“I live for laughter,” said Mitt Romney, unconvincingly.
But there’s no question that highlighting Mitt’s alleged inner jokester is a now part of Team Romney’s charm offensive, designed to humanize their sometimes robotic candidate.
This effort extends beyond the surgical removal of his tie and studied mussing of his hair before debates. On the humor front, there are family testimonials, offered by his devoted wife, Ann, about how Mitt is sometimes her most “naughty” child. Sons are deployed to recount their father’s penchant for practical jokes and corny one-liners.
But what raised my eyebrows was when Romney offered a list of his favorite funnymen to Wolf Blitzer that featured “Laurel and Hardy, the Three Stooges … even the Keystone Kops.”
The Keystone Kops hit their professional peak in the 1920s. Add that to his off-the-cuff comparison of Newt Gingrich’s flailing campaign to “Lucy in the chocolate factory,” and you get the impression of a man whose cultural references consist solely of black and white slapstick, most of it filmed before he was born.
It’s not that the Stooges aren’t funny. I’ve got a strange weakness for black and white movies myself, as my wife can patiently attest. Give me “The Thin Man,” Preston Sturges, Frank Capra and even Charlie Chaplin — but nothing after 1950 comes to mind when listing the films that make you laugh?
Keep in mind that Mitt Romney was born in 1947, on the first wave of the baby boom.

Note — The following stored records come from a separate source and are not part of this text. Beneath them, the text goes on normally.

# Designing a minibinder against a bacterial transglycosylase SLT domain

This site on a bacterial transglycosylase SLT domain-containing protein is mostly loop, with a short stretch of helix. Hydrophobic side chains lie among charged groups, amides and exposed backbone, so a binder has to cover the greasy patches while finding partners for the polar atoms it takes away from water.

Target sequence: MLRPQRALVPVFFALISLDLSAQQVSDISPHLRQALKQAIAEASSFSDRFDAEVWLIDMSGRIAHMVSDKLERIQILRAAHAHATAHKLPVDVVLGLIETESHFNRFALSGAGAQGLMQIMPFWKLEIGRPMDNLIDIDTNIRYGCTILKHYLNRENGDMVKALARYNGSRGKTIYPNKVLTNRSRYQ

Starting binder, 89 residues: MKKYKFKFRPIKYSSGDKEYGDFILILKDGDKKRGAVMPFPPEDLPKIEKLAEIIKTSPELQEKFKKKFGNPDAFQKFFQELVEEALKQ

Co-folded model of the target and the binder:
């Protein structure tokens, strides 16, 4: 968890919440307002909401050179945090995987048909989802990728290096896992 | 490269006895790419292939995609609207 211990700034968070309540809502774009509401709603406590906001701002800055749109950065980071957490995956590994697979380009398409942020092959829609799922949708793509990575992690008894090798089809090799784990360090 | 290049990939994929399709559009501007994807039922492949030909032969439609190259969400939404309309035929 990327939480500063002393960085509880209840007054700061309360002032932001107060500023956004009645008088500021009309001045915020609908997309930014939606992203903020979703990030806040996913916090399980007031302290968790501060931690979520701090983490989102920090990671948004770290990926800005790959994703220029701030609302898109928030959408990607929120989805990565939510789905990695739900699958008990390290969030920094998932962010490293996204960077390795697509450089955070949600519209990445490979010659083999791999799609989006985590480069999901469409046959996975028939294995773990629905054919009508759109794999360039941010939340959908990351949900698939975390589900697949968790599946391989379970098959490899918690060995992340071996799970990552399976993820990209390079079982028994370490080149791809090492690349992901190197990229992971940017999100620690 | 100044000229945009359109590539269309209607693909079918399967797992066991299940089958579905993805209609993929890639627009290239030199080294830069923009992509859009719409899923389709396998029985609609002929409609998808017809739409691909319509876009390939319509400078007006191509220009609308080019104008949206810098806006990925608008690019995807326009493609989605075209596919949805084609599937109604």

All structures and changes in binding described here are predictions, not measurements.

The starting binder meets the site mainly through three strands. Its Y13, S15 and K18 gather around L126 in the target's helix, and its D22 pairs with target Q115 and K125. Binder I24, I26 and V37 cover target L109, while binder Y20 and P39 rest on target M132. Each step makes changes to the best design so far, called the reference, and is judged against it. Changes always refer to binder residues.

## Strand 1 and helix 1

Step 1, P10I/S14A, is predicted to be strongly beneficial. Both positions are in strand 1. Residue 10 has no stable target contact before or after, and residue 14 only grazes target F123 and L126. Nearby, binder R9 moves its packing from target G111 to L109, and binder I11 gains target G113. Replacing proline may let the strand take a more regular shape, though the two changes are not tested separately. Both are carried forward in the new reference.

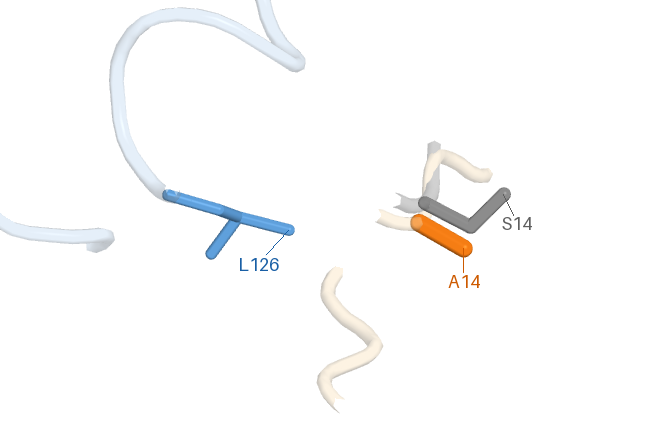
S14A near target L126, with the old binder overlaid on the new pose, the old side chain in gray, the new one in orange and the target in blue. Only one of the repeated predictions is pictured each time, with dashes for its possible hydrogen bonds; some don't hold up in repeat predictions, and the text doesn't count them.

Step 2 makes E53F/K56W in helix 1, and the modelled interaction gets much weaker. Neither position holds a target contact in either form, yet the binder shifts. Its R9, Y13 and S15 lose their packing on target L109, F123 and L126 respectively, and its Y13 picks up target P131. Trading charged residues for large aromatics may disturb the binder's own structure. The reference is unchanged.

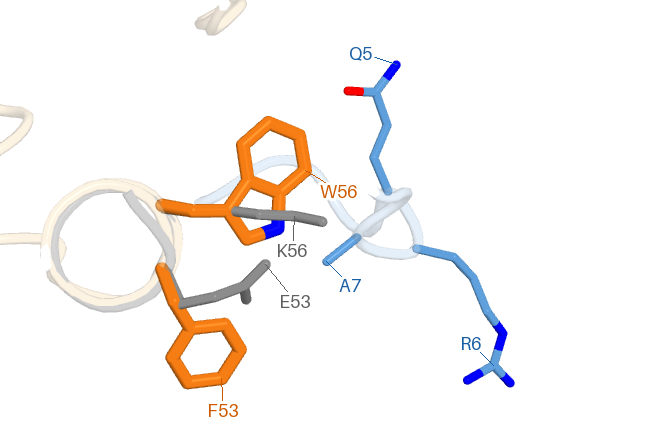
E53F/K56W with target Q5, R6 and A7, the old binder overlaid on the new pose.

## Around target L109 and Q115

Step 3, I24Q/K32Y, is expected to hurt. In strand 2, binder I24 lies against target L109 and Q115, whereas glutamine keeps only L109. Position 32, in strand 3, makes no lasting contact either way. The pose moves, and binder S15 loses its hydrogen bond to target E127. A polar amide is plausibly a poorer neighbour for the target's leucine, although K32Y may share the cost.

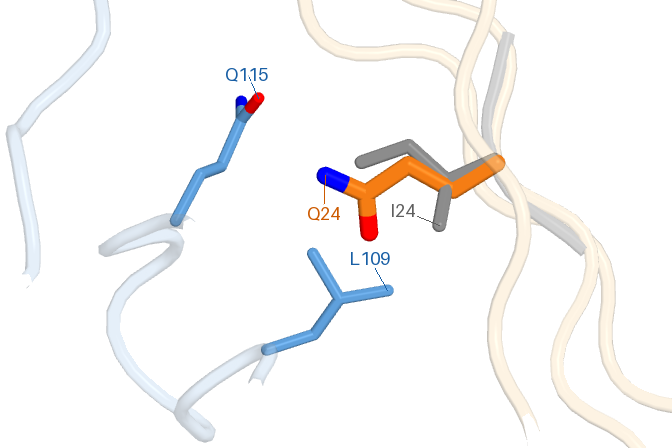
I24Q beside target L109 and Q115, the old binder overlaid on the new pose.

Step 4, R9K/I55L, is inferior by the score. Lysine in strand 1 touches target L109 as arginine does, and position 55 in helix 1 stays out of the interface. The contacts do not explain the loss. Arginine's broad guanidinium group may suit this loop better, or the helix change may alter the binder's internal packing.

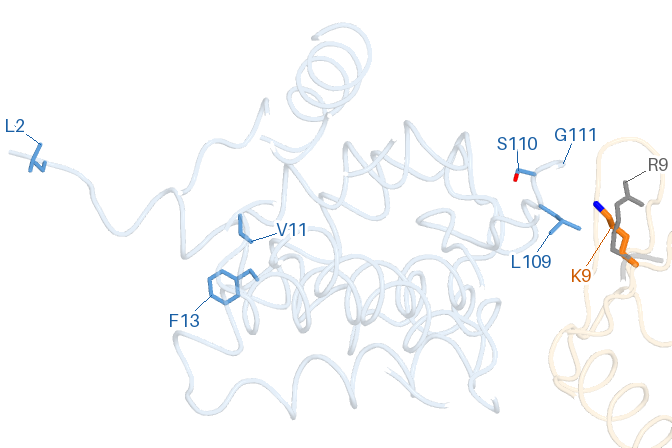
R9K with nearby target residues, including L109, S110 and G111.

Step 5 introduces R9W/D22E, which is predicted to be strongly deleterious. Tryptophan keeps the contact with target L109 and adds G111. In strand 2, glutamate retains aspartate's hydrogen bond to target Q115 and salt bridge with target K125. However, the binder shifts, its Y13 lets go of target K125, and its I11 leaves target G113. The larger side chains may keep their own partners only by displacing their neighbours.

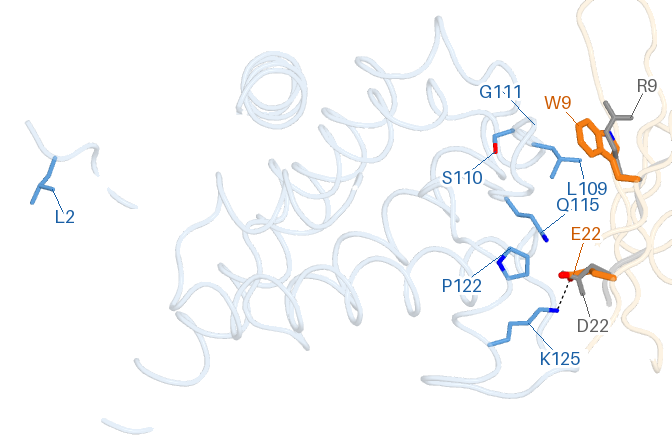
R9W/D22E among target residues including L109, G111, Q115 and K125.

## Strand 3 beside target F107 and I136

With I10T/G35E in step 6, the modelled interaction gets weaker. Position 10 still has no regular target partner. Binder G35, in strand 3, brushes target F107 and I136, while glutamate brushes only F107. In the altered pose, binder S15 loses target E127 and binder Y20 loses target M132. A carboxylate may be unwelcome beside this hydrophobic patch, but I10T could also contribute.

He was nearly 30 when “Saturday Night Live” debuted, with its iconic first cast of John Belushi, Dan Aykroyd and Chevy Chase. He was in a prime position to enjoy “Animal House,” “Caddyshack” or “Trading Places.” Maybe it’s too much to hope that Mitt loved Red Foxx or George Carlin, but how about Bob Newhart at least?

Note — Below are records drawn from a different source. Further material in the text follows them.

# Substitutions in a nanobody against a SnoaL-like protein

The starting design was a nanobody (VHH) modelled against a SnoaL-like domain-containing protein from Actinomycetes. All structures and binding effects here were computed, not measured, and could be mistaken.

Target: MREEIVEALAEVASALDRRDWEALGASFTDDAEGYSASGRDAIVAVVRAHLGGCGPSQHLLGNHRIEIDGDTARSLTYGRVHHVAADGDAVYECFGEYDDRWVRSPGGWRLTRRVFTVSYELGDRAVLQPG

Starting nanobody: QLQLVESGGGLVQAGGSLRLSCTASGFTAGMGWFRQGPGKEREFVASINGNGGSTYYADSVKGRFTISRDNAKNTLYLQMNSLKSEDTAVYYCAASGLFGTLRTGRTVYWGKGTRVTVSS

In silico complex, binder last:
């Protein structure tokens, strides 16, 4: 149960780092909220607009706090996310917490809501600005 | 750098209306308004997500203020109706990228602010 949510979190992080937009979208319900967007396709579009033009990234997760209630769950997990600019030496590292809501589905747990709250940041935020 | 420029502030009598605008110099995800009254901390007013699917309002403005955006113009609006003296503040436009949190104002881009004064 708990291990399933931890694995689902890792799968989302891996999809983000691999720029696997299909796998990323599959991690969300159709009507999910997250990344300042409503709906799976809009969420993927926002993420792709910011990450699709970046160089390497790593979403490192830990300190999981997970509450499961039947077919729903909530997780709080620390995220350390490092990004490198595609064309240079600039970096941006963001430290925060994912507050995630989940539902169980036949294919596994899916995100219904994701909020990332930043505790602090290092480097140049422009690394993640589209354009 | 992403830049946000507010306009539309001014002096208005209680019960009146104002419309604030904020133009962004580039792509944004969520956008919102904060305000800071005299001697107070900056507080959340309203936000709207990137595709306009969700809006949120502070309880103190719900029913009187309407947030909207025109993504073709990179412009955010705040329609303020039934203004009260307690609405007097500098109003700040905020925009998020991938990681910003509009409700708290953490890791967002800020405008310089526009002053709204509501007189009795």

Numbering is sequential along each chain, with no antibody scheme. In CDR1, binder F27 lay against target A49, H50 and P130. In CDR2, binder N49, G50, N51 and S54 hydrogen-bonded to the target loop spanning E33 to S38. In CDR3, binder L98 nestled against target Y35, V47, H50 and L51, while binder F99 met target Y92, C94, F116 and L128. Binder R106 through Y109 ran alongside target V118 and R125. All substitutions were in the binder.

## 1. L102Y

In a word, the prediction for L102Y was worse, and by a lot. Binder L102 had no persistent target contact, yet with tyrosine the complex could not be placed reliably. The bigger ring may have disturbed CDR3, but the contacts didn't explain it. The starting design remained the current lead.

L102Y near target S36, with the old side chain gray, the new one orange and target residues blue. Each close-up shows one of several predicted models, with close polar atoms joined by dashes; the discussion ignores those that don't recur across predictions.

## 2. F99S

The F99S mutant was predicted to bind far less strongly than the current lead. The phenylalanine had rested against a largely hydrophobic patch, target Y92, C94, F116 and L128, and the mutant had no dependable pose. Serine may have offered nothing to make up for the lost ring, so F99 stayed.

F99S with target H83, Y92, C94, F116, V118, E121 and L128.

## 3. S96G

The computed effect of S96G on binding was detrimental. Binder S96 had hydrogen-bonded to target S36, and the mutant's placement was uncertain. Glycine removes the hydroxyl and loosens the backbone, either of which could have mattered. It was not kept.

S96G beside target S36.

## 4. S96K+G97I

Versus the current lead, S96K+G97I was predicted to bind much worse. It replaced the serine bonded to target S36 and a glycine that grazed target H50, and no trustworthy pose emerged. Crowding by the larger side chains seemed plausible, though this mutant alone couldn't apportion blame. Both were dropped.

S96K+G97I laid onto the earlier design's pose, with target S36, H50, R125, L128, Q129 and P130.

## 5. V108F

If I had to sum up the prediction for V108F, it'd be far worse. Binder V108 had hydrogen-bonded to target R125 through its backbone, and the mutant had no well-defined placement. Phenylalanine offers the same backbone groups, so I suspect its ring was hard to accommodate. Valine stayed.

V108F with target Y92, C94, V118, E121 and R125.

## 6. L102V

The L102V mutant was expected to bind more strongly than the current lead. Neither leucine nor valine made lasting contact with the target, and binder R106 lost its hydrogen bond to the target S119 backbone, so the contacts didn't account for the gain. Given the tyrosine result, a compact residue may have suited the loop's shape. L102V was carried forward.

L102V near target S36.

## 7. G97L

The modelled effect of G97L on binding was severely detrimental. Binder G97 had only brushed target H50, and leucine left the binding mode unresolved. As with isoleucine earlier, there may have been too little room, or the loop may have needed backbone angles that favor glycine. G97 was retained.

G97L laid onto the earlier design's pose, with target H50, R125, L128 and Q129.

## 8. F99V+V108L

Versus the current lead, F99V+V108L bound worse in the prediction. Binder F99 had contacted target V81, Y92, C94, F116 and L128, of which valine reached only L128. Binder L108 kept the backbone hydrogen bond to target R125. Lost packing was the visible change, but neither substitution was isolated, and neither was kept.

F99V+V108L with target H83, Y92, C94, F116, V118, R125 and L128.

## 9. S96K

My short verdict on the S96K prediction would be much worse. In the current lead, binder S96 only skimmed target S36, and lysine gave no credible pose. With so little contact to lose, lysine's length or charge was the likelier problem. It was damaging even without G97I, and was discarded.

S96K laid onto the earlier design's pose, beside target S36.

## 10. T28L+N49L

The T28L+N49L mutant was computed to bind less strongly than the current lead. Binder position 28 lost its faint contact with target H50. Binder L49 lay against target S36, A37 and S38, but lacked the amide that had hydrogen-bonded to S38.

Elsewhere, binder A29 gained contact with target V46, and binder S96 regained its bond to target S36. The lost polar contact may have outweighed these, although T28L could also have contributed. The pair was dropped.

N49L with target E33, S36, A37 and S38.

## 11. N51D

There seem to be at least two possible explanations.
First, Mitt Romney was hermetically sealed from the cultural influences of his generation, emerging intact as an adult with the taste of someone born at least a half-century before. That almost seems possible. After all, Mitt was 20 when “Sgt. Pepper’s” was released, and I think it’s safe to say he didn’t drink deeply from the Summer of Love. In fact, as a devout Mormon, he doesn’t drink at all.
He is dry, button-down responsibility incarnate, for better or worse.
The second explanation is more cynical but at least as plausible.
Given the stiff and scripted nature of his campaign to date, it’s entirely possible that Mitt filtered his funnyman choices through a political prism, carefully removing all those films that might offend.
That, of course, is an insult to the idea of comedy itself: something free-floating, incisive and often designed to offend.
Unless … you pick the films your grandfather might have found funny, relics of a more censorious age. It’s the safest move. Any voter who might be offended is already dead.
Authenticity is the enemy of the defensive campaign, and those politicians who feel compelled to project a false perfection. The irony is that voters ultimately respond better to candidates who take the risk of honesty. It is itself a revelation in our spin-saturated era.
Maybe Mitt Romney is the only baby boomer to have been entirely unaffected by the cultural tumult around him, but that itself would raise legitimate questions about his ability to relate to the nation he wants so badly to lead. The second scenario is worse: that he’s a constantly calibrating salesman who can’t even talk about laughter without cold calculation.
If that’s true, this small snapshot reflects a core problem of his presidential campaign: Mitt Romney seems like a genuinely good man, but he does not seem genuine.